Eurovision Dance Contest
Splash Media / Sunset + Vine for BBC One, 1 September 2007 and 6 September 2008
Eurovision Dance Contest is a competition between dancers representing their countries. The format of the contest is simple: each of the competing countries sends a pair of dancers (one man, one woman). Each couple will dance twice, the first is a formal dance (ballroom or Latin) and the second a free-form dance that somehow reflects the national character of the competing country. This can be as clear as using a traditional Irish or Greek dance, or as weak as flashing the country's flag during the performance.
The contest built from the success of the Strictly Come Dancing format, and the BBC staged the first two events. The 2007 competition took place in a studio at Television Centre, and allowed countries to nominate whoever they wished - the Finnish winners were two professional dancers. As had become traditional at Eurovision events, the viewers were able to determine the winner through televoting and (outside the UK) SMS voting. The scoring system was the traditional 12-10-8-to-1.

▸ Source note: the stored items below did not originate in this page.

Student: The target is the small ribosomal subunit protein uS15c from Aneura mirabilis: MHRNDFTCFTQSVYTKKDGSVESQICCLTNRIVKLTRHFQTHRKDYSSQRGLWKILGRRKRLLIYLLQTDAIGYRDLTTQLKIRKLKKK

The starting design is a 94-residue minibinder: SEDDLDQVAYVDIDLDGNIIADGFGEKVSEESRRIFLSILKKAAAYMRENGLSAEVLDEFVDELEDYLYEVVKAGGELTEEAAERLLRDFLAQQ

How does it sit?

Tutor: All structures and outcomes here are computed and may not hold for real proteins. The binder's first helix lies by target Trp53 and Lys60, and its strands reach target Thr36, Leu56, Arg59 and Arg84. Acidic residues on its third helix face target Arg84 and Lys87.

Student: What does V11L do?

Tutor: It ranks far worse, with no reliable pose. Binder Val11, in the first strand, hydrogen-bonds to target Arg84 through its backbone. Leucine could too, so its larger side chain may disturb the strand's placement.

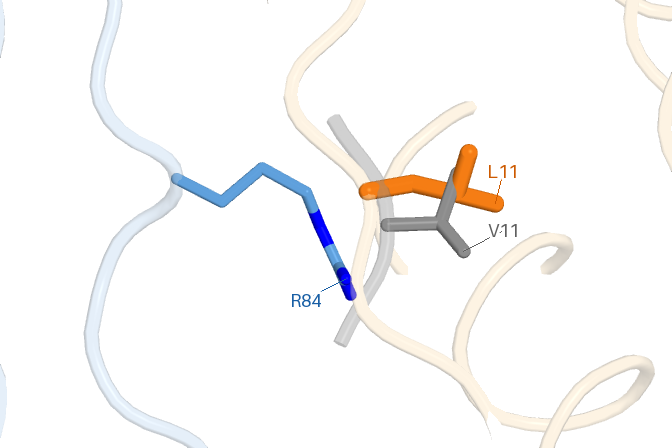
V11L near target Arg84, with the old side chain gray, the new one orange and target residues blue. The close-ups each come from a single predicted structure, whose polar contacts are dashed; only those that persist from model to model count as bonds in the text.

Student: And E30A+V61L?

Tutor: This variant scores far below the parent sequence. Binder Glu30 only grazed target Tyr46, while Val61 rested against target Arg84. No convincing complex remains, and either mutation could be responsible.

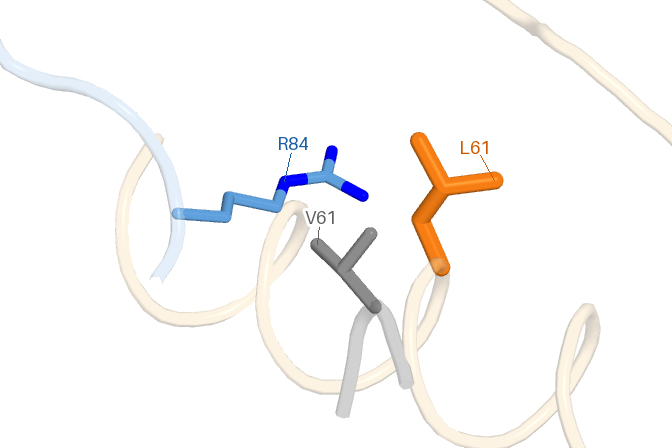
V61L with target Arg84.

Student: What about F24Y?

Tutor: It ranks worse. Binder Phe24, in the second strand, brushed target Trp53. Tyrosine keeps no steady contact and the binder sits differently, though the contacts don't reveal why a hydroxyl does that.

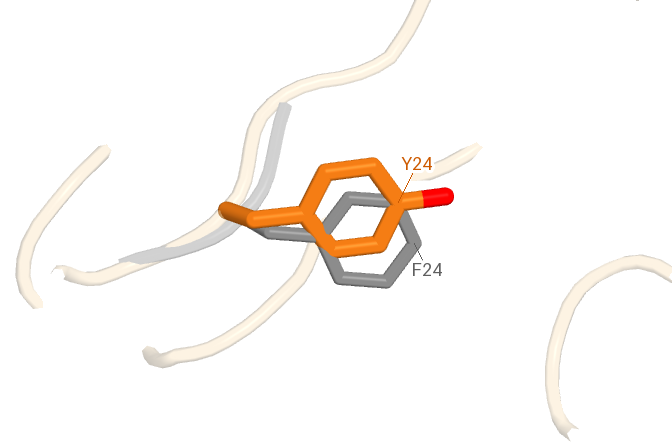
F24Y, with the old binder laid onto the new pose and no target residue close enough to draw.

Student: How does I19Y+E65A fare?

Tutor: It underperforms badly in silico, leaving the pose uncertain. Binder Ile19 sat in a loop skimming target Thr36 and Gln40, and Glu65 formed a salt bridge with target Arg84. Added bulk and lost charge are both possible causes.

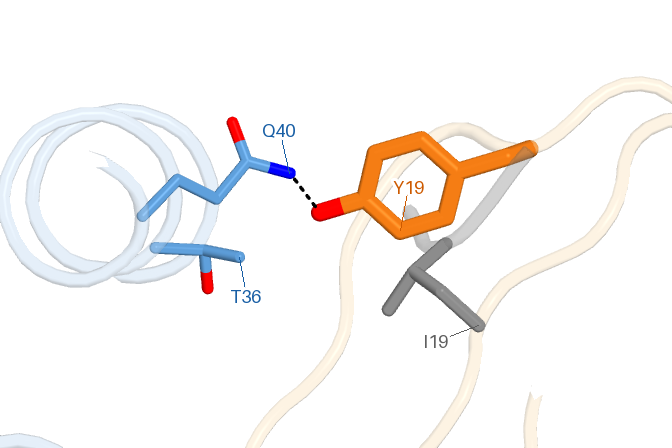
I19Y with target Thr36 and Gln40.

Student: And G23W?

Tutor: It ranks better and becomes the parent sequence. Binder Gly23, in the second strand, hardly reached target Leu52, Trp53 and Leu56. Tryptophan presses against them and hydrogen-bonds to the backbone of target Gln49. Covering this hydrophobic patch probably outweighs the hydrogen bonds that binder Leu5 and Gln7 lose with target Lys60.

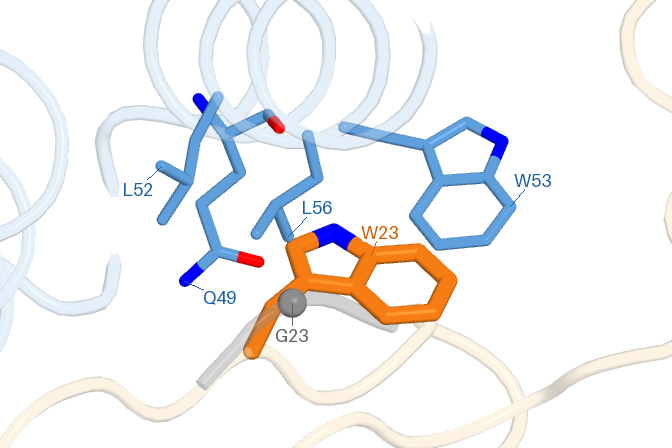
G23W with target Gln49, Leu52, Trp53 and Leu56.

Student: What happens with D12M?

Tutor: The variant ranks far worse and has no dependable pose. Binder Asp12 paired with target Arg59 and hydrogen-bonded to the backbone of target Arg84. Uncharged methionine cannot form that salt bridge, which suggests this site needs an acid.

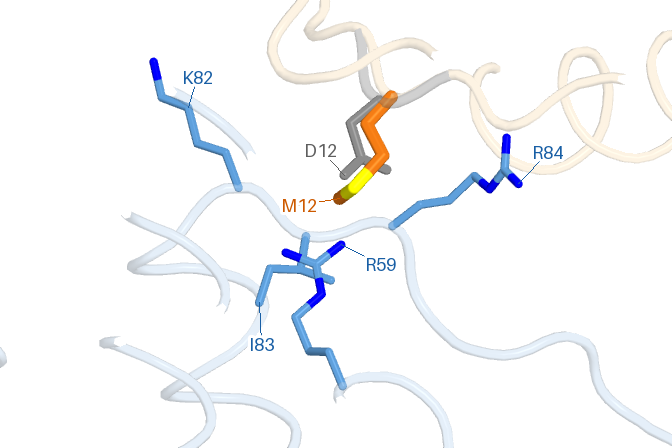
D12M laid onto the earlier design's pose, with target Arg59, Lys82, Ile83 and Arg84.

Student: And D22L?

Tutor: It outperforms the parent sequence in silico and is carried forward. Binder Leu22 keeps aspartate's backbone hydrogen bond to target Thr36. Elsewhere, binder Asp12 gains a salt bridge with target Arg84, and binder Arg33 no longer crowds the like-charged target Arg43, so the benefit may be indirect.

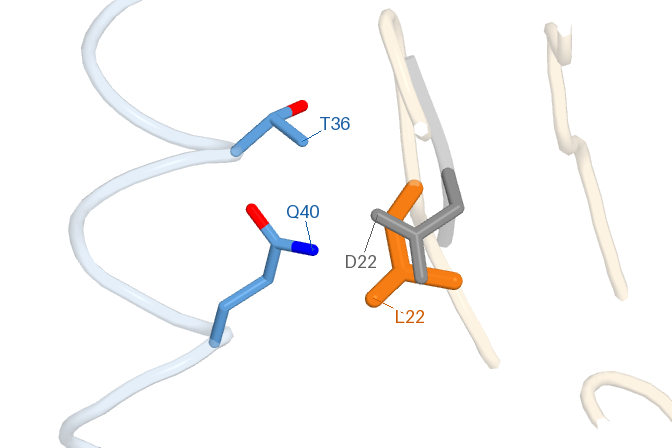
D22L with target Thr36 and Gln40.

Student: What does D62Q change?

2008's event was held at the Scottish Exhibition and Conference Centre near Glasgow, and introduced a rule that only one of the competing couple should be a professional dancer, the other must be known for something else. It's aimed at bringing in national celebrities, tightening the format's links to Strictly.... That year's contest also introduced an international jury, made up of International Dance Sport Federation experts from non-competing countries. Their votes were weighted to the equivalent of four countries.
Additionally, the two dances were merged after the competitors all did one of about four ballroom/Latin dances last year to a single freestyle dance which contained ballroom/Latin elements and some form of national flavour, although both aspects seem very loosely defined. This created a wider variety of dance styles, and a surprising array of 'fusion' dances. It also introduced what may become the contest's equivalent of the Song Contest's arbitrary key change - The arbitrary dance style change (...And, in some cases, backing music change)
Unlike the predecessor Eurovision Young Dancers contest, and the Junior Eurovision Song Contest, the BBC found this was a perfect format for Saturday primetime, and the two shows aired on BBC1. The rest of Europe marched to a different drum, and the show was quietly dropped after two years.